STUDY MATERIAL Block Start

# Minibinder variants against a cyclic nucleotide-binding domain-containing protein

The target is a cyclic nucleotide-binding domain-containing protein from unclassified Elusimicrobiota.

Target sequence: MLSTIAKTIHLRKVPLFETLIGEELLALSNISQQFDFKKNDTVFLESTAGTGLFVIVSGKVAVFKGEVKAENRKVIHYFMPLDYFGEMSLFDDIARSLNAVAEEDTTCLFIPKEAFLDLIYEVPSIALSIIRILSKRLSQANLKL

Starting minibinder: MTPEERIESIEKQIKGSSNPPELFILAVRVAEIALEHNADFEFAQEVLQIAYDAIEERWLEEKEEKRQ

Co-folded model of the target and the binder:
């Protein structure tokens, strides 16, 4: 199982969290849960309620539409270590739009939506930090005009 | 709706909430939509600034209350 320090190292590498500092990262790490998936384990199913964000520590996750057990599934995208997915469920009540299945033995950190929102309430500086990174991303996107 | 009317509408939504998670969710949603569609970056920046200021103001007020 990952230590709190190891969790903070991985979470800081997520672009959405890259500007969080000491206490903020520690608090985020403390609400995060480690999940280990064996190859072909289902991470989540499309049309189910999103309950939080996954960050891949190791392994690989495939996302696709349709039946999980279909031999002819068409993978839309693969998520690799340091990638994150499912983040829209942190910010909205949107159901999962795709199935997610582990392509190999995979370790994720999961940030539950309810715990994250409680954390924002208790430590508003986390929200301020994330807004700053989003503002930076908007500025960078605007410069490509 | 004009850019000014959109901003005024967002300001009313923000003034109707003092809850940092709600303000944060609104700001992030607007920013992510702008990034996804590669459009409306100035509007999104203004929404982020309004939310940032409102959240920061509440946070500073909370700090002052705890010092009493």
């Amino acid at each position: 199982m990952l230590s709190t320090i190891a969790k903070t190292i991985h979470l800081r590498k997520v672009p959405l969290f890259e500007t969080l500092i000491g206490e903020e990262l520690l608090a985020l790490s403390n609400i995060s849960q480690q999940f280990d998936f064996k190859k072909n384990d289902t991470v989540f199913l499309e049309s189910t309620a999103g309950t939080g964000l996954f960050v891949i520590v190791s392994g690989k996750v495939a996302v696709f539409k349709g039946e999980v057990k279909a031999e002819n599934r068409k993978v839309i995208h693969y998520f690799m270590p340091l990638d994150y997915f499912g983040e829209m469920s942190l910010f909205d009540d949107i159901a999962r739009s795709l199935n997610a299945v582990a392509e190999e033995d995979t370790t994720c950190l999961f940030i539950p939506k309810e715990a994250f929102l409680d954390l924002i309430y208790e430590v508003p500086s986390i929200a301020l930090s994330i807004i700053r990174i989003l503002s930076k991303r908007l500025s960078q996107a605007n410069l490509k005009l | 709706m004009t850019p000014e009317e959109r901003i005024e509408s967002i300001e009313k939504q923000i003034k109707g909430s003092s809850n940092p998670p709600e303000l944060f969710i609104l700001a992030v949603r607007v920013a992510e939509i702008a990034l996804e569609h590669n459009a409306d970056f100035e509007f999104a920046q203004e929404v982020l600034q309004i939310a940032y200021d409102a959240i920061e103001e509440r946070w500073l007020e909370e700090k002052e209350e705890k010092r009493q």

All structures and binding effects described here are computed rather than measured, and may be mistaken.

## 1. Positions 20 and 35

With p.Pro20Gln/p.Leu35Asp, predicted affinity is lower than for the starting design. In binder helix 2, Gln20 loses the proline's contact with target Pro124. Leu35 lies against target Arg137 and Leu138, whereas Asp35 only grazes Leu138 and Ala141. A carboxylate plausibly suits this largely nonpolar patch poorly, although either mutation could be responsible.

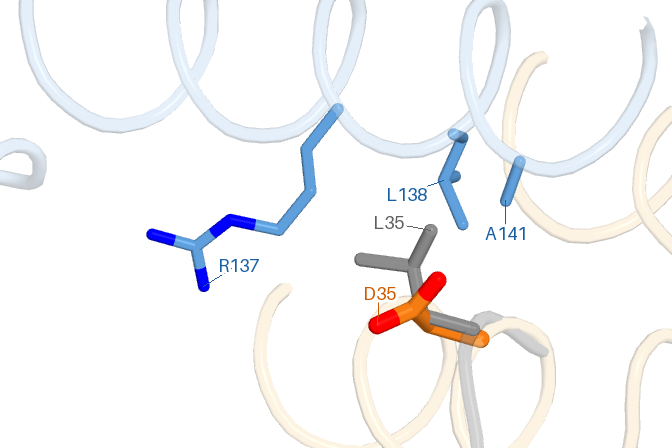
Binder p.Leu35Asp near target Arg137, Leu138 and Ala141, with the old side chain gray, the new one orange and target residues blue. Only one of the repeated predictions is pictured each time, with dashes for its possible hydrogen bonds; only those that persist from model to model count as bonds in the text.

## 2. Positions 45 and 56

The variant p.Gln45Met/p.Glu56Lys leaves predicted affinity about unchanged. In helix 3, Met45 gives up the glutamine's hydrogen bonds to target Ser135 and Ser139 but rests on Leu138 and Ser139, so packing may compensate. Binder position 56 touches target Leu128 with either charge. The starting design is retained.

STUDY MATERIAL Block End

WHAT TO PRODUCE >> Please transcribe the material above exactly as written. Leave the pictures out.

RESULT OF THE TASK >>
# Minibinder variants against a cyclic nucleotide-binding domain-containing protein

The target is a cyclic nucleotide-binding domain-containing protein from unclassified Elusimicrobiota.

Target sequence: MLSTIAKTIHLRKVPLFETLIGEELLALSNISQQFDFKKNDTVFLESTAGTGLFVIVSGKVAVFKGEVKAENRKVIHYFMPLDYFGEMSLFDDIARSLNAVAEEDTTCLFIPKEAFLDLIYEVPSIALSIIRILSKRLSQANLKL

Starting minibinder: MTPEERIESIEKQIKGSSNPPELFILAVRVAEIALEHNADFEFAQEVLQIAYDAIEERWLEEKEEKRQ

Co-folded model of the target and the binder:
């Protein structure tokens, strides 16, 4: 199982969290849960309620539409270590739009939506930090005009 | 709706909430939509600034209350 320090190292590498500092990262790490998936384990199913964000520590996750057990599934995208997915469920009540299945033995950190929102309430500086990174991303996107 | 009317509408939504998670969710949603569609970056920046200021103001007020 990952230590709190190891969790903070991985979470800081997520672009959405890259500007969080000491206490903020520690608090985020403390609400995060480690999940280990064996190859072909289902991470989540499309049309189910999103309950939080996954960050891949190791392994690989495939996302696709349709039946999980279909031999002819068409993978839309693969998520690799340091990638994150499912983040829209942190910010909205949107159901999962795709199935997610582990392509190999995979370790994720999961940030539950309810715990994250409680954390924002208790430590508003986390929200301020994330807004700053989003503002930076908007500025960078605007410069490509 | 004009850019000014959109901003005024967002300001009313923000003034109707003092809850940092709600303000944060609104700001992030607007920013992510702008990034996804590669459009409306100035509007999104203004929404982020309004939310940032409102959240920061509440946070500073909370700090002052705890010092009493």
């Amino acid at each position: 199982m990952l230590s709190t320090i190891a969790k903070t190292i991985h979470l800081r590498k997520v672009p959405l969290f890259e500007t969080l500092i000491g206490e903020e990262l520690l608090a985020l790490s403390n609400i995060s849960q480690q999940f280990d998936f064996k190859k072909n384990d289902t991470v989540f199913l499309e049309s189910t309620a999103g309950t939080g964000l996954f960050v891949i520590v190791s392994g690989k996750v495939a996302v696709f539409k349709g039946e999980v057990k279909a031999e002819n599934r068409k993978v839309i995208h693969y998520f690799m270590p340091l990638d994150y997915f499912g983040e829209m469920s942190l910010f909205d009540d949107i159901a999962r739009s795709l199935n997610a299945v582990a392509e190999e033995d995979t370790t994720c950190l999961f940030i539950p939506k309810e715990a994250f929102l409680d954390l924002i309430y208790e430590v508003p500086s986390i929200a301020l930090s994330i807004i700053r990174i989003l503002s930076k991303r908007l500025s960078q996107a605007n410069l490509k005009l | 709706m004009t850019p000014e009317e959109r901003i005024e509408s967002i300001e009313k939504q923000i003034k109707g909430s003092s809850n940092p998670p709600e303000l944060f969710i609104l700001a992030v949603r607007v920013a992510e939509i702008a990034l996804e569609h590669n459009a409306d970056f100035e509007f999104a920046q203004e929404v982020l600034q309004i939310a940032y200021d409102a959240i920061e103001e509440r946070w500073l007020e909370e700090k002052e209350e705890k010092r009493q």

All structures and binding effects described here are computed rather than measured, and may be mistaken.

## 1. Positions 20 and 35

With p.Pro20Gln/p.Leu35Asp, predicted affinity is lower than for the starting design. In binder helix 2, Gln20 loses the proline's contact with target Pro124. Leu35 lies against target Arg137 and Leu138, whereas Asp35 only grazes Leu138 and Ala141. A carboxylate plausibly suits this largely nonpolar patch poorly, although either mutation could be responsible.

Binder p.Leu35Asp near target Arg137, Leu138 and Ala141, with the old side chain gray, the new one orange and target residues blue. Only one of the repeated predictions is pictured each time, with dashes for its possible hydrogen bonds; only those that persist from model to model count as bonds in the text.

## 2. Positions 45 and 56

The variant p.Gln45Met/p.Glu56Lys leaves predicted affinity about unchanged. In helix 3, Met45 gives up the glutamine's hydrogen bonds to target Ser135 and Ser139 but rests on Leu138 and Ser139, so packing may compensate. Binder position 56 touches target Leu128 with either charge. The starting design is retained.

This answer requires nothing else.